柳含烟吃这一掌拍得怒火高涨,杀机狂炽,根本未注意到对方神色有异,怒叱一声,一掌劈出。
“柳相公!”陆菱艳一声嘶呼,“砰”地一声,地幽冥后一个身形被击得连翻倒退,但倏又站起,面色苍白,身形颤抖,口角挂着一缕鲜血,目光惊喜呆滞,一步步向柳含烟走去。
柳含烟睹状一怔,一个自己极为熟悉的人影自脑际问掠过,童年一切闪电飞转,心中震骇欲绝。
“娃儿,你本名就叫柳含烟?”
“不,依稀记得童年叫陆忆飞,乳名馨儿!”
“什么?你可记得怎样投入你师父门下,快说!”
“五岁时被我白猿师兄抱上绝岭!”
“啊!可怜的孩子,馨儿!”
柳含烟正自将信将疑,天人交战之际,突闻这一声如巫山啼猿的慈爱颤声悲呼,心神一震,如遭电殛,一点不错,这地幽冥后可不就是自己失踪十余年,使自己锥心思念的生身之母?
“娘!”一声悲呼,柳含烟身形闪电飞扑,地幽冥后步履闪跌地身形摇晃地快步迎前,母子二人骨肉重逢,恍如梦中,情不自禁,抱头痛哭。
半晌,母子二人始收泪分开,柳含烟入目其母神情,悔恨悲痛欲绝地失声道:“娘!孩儿不知是娘,出手过重,罪该万死!”

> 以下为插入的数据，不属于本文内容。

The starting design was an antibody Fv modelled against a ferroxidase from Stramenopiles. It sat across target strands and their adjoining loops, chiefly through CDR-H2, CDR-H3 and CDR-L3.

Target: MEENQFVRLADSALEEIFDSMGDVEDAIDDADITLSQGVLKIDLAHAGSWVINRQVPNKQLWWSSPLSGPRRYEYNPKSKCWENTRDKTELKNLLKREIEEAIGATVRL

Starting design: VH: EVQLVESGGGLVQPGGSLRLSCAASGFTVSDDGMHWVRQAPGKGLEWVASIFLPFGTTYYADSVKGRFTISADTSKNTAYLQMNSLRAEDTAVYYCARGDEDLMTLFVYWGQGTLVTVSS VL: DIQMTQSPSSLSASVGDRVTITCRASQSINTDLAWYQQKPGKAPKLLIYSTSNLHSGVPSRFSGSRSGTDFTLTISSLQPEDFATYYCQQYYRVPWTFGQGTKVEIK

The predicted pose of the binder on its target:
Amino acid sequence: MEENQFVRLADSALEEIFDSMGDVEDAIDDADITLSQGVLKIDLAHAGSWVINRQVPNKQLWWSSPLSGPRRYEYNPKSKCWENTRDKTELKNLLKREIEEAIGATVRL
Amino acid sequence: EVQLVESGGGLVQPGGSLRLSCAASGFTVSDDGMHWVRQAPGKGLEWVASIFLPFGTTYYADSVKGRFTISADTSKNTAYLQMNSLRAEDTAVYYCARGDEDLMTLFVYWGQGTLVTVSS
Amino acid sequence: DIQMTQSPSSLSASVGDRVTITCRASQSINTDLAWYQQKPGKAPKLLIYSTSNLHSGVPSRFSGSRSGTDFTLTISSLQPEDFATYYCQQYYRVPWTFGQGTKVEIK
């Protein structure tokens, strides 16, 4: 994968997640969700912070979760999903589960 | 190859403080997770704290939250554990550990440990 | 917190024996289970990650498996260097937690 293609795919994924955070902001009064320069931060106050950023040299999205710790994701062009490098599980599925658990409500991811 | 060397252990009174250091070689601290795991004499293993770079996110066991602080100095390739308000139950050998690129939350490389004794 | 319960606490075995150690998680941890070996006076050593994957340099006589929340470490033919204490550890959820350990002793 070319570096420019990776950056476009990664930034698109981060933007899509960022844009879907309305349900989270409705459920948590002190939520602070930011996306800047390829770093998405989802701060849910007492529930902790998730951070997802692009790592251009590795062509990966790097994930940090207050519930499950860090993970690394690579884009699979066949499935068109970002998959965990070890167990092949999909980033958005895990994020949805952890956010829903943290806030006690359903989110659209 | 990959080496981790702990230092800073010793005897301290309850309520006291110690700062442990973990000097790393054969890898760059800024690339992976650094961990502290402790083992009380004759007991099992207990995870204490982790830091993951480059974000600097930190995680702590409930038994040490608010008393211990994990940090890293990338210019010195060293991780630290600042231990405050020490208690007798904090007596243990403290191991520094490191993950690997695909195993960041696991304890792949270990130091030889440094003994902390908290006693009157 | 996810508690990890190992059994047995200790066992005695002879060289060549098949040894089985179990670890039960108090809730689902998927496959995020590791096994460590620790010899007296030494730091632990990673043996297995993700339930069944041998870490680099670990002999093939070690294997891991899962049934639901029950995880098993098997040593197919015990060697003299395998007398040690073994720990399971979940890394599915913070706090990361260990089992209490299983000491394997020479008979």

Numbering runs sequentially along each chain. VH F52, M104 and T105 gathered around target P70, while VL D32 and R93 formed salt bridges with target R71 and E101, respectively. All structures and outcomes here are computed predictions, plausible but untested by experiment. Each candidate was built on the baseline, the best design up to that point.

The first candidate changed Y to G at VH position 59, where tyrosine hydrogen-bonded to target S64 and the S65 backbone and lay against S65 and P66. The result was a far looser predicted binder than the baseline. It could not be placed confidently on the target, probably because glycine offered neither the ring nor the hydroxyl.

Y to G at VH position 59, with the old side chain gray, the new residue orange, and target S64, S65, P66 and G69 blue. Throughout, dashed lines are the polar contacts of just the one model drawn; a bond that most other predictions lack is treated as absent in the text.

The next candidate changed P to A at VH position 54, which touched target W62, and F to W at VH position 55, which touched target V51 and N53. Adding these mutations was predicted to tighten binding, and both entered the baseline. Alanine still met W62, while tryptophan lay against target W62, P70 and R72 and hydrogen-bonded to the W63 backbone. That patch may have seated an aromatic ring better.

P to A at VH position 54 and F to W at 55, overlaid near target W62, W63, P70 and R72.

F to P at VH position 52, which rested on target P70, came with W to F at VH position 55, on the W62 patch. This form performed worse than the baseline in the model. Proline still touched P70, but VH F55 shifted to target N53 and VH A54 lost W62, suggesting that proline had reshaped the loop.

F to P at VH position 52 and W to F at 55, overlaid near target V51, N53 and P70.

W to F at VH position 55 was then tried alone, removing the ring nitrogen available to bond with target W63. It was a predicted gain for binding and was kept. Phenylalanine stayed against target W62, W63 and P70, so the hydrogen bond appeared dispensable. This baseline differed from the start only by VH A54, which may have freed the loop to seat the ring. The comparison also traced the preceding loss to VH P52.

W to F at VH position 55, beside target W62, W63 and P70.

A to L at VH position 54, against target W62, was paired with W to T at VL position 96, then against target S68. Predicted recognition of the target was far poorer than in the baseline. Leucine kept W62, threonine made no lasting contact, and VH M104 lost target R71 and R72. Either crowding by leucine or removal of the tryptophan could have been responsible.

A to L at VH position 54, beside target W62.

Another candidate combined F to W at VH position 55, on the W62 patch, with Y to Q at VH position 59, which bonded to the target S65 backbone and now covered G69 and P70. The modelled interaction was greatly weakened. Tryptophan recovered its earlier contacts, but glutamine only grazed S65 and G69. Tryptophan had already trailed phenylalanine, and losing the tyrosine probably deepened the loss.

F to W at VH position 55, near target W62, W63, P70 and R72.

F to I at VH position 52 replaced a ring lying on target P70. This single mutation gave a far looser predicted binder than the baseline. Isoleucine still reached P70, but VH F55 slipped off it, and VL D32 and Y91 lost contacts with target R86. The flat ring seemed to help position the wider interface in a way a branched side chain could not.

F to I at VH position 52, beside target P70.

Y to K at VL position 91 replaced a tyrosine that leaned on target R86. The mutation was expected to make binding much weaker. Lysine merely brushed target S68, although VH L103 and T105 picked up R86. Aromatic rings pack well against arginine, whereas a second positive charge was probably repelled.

地幽冥后,不,天香玉凤热泪籁籁,玉手双颤,扶起爱子悲声说道:“孩子,这不能怪你,都是为娘不好,十余年来可把为娘想死啦!噢!对了,孩子,你那畜牲不如的爸爷现在何处?”
“什么?爸爸!娘不是……”
天香玉凤苍白脸庞上掠起一阵抽搐:“孩子,那是娘骗你的,你那死鬼师父就是你爹,不要插嘴,听娘说!昔年我与尔父一见钟情,为娘即将临盆之际,他竟不辞而别一去无踪,后来为娘听人说,他另结新欢,而你又在五岁之际遭白猿抱走,为娘遭此双重打击,痛不欲生,将他恨到了极点,但踏遍宇内却寻他不着,恨天嫉人之下方组地幽帮,本想将他引出,不想却把孩子你给引来了!”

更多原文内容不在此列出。